_Source material_.
BEGIN

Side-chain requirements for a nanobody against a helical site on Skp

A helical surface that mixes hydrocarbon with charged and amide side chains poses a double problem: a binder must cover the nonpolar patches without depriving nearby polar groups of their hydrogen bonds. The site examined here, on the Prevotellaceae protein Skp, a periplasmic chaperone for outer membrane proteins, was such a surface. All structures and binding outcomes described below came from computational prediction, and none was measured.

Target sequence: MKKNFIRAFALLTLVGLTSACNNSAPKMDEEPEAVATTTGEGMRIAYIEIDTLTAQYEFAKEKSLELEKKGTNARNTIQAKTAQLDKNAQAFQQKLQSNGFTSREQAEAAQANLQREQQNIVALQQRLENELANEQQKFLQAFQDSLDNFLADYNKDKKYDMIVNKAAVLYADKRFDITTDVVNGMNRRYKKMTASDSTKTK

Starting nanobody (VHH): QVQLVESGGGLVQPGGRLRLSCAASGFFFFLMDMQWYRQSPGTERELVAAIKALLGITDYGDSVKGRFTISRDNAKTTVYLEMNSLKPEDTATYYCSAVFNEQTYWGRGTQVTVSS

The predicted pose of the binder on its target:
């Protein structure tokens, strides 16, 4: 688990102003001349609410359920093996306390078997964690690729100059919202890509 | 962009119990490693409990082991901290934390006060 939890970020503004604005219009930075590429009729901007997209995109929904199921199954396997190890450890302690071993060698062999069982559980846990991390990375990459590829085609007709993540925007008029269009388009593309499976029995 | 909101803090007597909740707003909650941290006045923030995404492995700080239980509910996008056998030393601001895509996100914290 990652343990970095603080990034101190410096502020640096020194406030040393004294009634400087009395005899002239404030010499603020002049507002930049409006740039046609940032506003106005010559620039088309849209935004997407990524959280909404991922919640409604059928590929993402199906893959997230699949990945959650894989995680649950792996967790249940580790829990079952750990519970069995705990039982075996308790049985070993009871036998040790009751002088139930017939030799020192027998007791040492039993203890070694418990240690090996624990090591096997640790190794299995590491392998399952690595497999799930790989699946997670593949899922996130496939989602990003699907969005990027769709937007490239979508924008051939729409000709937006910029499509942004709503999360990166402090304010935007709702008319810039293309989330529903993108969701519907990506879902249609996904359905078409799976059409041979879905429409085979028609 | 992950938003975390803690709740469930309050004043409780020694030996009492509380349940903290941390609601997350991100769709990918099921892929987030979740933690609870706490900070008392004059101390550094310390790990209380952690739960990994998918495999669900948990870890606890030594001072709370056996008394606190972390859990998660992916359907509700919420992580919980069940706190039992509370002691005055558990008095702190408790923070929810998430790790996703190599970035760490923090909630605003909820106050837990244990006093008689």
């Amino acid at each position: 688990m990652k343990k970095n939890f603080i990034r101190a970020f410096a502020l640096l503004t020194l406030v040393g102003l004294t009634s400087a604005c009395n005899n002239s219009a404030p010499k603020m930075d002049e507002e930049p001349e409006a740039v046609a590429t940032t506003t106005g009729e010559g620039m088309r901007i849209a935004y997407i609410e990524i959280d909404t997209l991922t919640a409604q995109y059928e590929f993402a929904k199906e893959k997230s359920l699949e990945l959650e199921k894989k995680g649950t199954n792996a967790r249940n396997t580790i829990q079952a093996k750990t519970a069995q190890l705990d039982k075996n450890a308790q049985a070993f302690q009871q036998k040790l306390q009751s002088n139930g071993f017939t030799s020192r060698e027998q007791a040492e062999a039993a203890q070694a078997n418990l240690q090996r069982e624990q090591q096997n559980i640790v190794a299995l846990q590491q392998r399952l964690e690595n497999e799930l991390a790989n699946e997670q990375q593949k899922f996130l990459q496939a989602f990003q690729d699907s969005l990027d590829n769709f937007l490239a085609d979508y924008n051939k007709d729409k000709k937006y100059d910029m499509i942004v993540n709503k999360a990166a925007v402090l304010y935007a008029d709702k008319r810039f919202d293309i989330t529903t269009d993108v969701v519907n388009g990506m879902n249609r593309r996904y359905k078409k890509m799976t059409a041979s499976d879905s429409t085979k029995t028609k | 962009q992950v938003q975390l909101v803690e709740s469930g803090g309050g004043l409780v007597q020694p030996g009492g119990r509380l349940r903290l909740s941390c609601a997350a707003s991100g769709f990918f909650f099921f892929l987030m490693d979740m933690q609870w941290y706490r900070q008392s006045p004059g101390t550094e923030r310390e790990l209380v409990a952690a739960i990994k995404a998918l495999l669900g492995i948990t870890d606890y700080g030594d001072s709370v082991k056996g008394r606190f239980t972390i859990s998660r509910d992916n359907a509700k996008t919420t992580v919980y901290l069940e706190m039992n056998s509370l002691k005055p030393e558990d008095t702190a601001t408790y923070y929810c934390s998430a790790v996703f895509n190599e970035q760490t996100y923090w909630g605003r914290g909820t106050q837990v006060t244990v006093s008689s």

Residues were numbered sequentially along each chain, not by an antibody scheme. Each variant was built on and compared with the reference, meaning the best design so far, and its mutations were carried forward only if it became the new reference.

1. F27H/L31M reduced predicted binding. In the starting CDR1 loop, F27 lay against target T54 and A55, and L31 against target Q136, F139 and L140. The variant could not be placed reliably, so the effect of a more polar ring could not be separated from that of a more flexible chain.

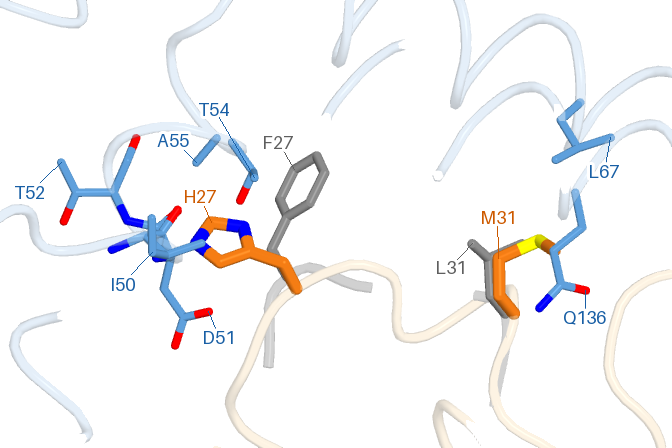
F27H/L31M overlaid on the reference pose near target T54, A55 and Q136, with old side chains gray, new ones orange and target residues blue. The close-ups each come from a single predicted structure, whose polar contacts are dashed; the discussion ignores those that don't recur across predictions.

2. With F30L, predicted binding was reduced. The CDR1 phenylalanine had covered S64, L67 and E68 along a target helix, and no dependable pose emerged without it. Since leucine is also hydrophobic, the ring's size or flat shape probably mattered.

END
BEGIN

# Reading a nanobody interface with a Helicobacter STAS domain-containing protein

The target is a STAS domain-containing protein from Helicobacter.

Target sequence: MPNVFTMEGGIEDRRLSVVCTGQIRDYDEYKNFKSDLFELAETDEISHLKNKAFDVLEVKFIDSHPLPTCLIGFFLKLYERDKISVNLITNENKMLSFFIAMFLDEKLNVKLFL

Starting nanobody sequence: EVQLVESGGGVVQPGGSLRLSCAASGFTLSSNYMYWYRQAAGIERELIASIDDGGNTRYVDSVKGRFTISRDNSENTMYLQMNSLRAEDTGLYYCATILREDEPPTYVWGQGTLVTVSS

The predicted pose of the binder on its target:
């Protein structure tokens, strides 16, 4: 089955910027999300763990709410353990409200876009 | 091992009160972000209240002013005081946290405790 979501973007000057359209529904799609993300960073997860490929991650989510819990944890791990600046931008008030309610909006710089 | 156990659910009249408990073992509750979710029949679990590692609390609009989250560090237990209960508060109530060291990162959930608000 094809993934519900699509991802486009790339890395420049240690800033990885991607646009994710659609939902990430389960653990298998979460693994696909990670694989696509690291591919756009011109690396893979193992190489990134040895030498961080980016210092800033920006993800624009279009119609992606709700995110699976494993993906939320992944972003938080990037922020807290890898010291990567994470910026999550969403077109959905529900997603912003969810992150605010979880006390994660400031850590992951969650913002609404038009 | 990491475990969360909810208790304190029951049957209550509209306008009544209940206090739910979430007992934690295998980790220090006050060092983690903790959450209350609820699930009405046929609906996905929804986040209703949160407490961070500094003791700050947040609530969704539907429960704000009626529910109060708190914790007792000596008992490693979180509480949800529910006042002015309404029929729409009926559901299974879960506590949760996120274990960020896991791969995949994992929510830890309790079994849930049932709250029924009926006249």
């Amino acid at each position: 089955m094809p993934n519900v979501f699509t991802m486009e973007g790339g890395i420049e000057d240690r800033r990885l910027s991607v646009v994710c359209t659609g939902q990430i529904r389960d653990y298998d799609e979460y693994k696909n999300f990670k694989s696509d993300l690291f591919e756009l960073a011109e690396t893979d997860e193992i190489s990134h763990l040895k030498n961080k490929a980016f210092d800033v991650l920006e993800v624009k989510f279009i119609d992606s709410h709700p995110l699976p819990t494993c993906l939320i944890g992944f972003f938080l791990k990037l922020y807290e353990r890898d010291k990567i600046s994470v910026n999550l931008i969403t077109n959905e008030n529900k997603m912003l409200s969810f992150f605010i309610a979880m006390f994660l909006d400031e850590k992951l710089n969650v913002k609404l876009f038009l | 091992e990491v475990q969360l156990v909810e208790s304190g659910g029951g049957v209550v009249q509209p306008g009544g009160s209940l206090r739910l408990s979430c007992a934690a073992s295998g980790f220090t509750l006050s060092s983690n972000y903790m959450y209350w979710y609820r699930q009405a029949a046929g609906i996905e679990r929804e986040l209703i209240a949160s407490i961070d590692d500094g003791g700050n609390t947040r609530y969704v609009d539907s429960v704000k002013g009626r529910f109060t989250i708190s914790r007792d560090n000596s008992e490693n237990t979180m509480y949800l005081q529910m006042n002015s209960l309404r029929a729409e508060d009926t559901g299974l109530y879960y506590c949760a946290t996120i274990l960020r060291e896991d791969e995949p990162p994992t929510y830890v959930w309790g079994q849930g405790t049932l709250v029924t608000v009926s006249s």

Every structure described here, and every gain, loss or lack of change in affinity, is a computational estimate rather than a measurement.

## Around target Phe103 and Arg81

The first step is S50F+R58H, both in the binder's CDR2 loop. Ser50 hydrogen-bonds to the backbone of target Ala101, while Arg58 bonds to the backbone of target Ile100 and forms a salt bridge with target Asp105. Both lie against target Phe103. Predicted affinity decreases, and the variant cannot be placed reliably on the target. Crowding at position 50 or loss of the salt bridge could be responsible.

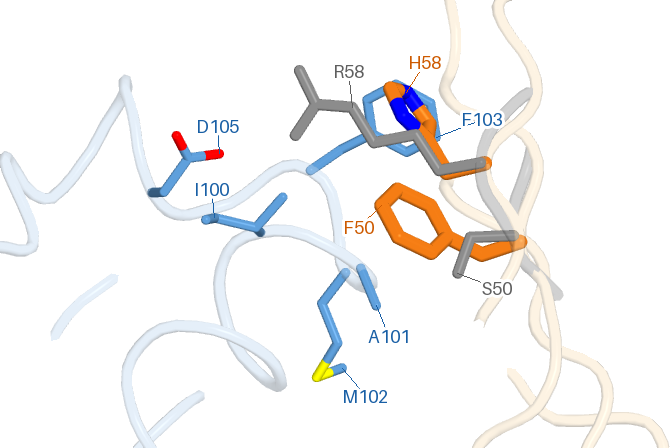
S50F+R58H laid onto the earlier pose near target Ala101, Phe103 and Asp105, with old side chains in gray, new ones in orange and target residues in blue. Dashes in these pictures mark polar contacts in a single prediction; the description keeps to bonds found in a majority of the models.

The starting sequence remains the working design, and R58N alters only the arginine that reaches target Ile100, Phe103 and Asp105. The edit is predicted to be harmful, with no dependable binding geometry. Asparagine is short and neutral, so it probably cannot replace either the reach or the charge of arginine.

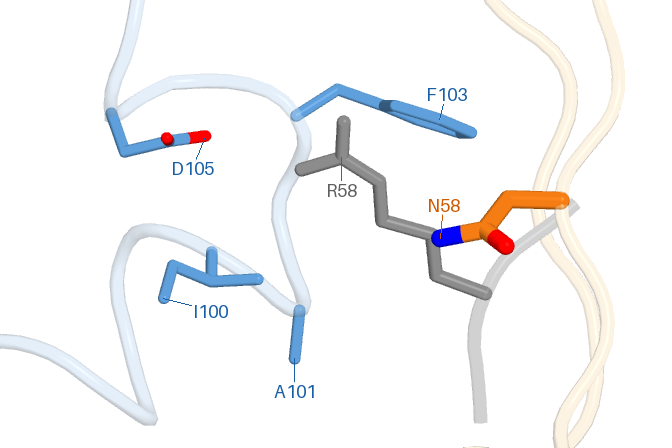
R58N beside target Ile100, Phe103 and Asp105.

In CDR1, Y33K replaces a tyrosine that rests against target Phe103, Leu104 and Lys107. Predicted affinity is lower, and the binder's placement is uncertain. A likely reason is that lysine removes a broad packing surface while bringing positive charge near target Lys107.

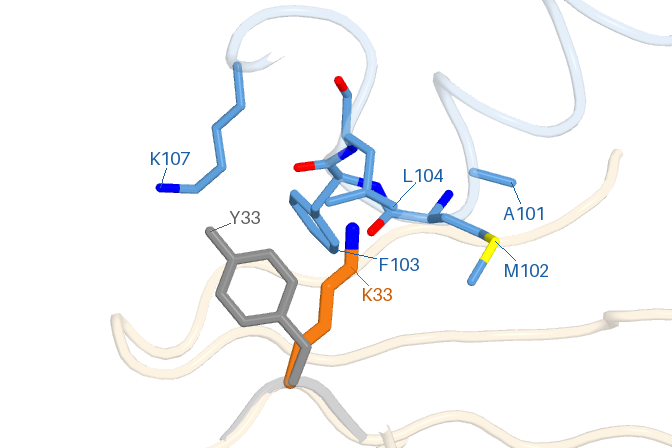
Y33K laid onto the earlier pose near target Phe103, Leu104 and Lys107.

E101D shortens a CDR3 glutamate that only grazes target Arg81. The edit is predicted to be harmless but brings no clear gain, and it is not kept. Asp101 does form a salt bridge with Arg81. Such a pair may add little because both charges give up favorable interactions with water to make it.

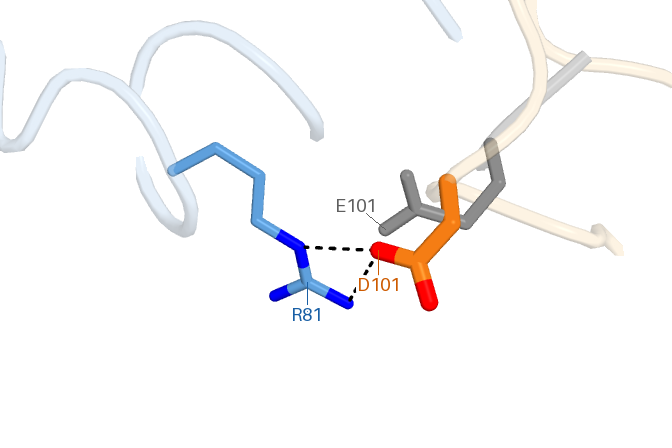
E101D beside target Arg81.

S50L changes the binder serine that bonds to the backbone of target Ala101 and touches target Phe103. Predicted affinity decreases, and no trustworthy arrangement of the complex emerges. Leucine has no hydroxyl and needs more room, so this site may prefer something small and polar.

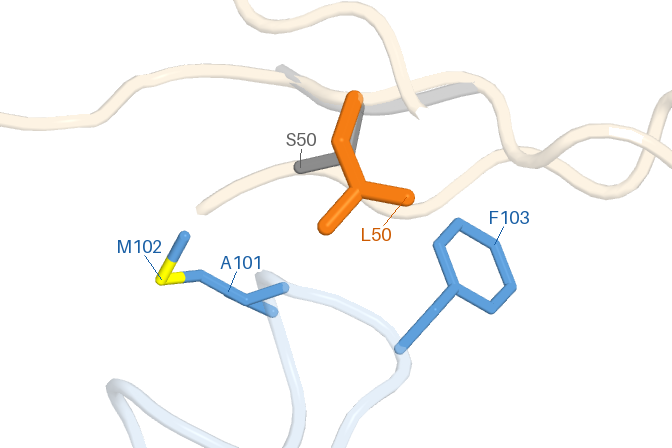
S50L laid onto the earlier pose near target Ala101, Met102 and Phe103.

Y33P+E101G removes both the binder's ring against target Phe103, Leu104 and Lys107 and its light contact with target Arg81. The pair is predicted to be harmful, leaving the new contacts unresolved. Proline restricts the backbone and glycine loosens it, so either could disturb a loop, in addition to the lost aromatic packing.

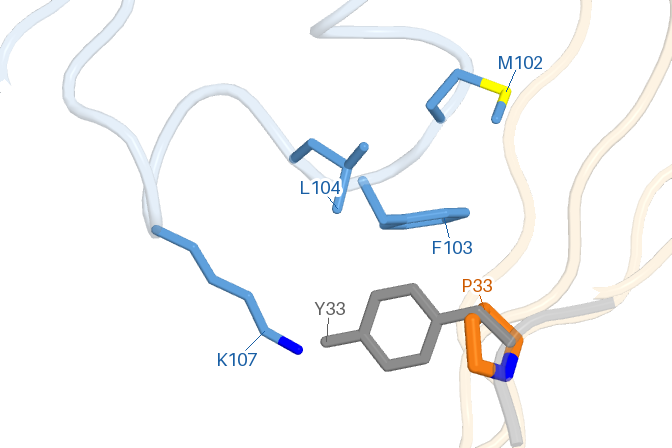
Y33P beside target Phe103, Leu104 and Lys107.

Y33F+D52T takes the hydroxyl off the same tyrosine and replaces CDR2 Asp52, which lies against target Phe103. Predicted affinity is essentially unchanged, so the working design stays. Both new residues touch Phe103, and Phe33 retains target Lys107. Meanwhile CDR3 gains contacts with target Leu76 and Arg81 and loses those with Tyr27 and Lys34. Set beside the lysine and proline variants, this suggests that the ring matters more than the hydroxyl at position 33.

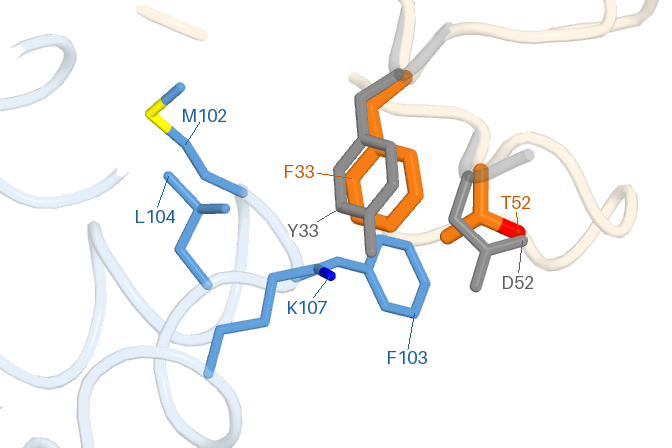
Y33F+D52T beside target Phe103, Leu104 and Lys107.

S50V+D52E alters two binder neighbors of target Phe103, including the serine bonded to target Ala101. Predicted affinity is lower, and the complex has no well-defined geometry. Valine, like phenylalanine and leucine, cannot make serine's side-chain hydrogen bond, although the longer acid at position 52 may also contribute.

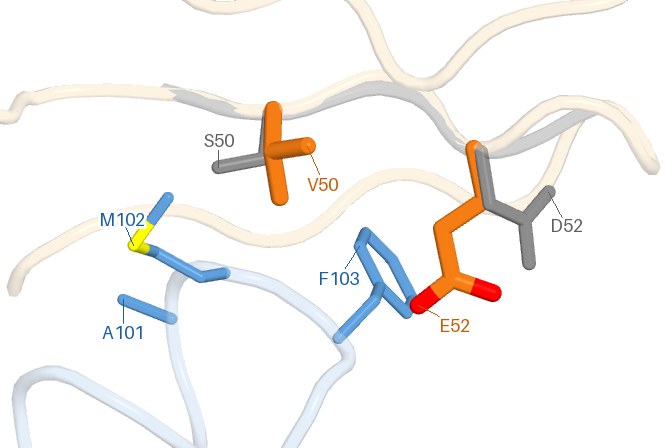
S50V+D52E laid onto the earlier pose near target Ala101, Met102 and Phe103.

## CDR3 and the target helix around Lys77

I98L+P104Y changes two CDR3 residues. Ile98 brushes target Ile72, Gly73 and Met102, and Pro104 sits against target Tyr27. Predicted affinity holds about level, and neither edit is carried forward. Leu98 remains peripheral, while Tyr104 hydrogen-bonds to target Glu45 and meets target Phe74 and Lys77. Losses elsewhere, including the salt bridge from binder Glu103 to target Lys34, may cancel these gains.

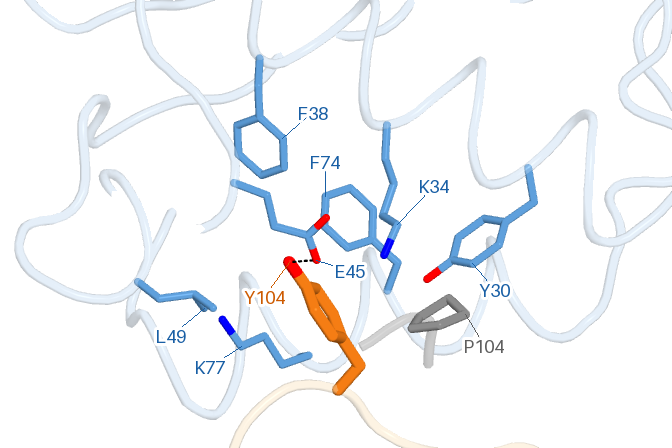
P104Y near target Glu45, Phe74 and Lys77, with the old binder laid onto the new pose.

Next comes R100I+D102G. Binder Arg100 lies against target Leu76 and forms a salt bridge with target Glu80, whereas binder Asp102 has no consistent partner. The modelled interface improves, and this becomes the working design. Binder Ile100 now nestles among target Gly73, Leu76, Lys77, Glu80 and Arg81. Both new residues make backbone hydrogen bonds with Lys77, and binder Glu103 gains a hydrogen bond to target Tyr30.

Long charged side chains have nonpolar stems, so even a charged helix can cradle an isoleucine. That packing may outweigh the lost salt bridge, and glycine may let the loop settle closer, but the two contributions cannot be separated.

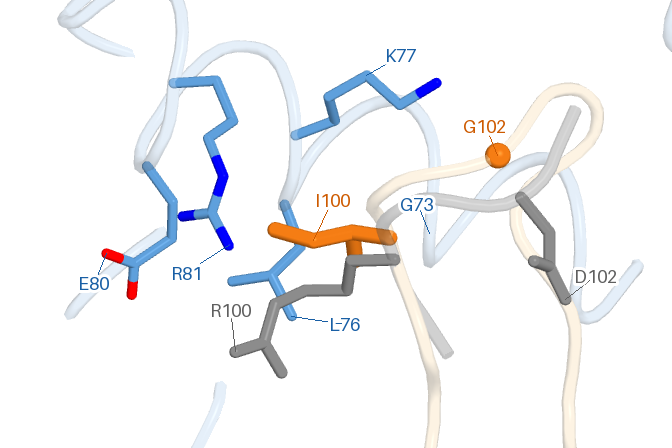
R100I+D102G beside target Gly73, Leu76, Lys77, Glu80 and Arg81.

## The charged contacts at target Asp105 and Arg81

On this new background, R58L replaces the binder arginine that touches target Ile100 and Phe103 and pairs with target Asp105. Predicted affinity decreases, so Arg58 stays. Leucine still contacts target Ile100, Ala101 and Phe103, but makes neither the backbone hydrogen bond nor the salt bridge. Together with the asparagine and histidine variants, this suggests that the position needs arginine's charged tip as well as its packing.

END

_Work item_.
Taking the material above, give again exactly the lines from the one holding "The starting sequence" through the one holding "In CDR1, Y33K", with both ends and without pictures.

_Expected answer_.
The starting sequence remains the working design, and R58N alters only the arginine that reaches target Ile100, Phe103 and Asp105. The edit is predicted to be harmful, with no dependable binding geometry. Asparagine is short and neutral, so it probably cannot replace either the reach or the charge of arginine.

R58N beside target Ile100, Phe103 and Asp105.

In CDR1, Y33K replaces a tyrosine that rests against target Phe103, Leu104 and Lys107. Predicted affinity is lower, and the binder's placement is uncertain. A likely reason is that lysine removes a broad packing surface while bringing positive charge near target Lys107.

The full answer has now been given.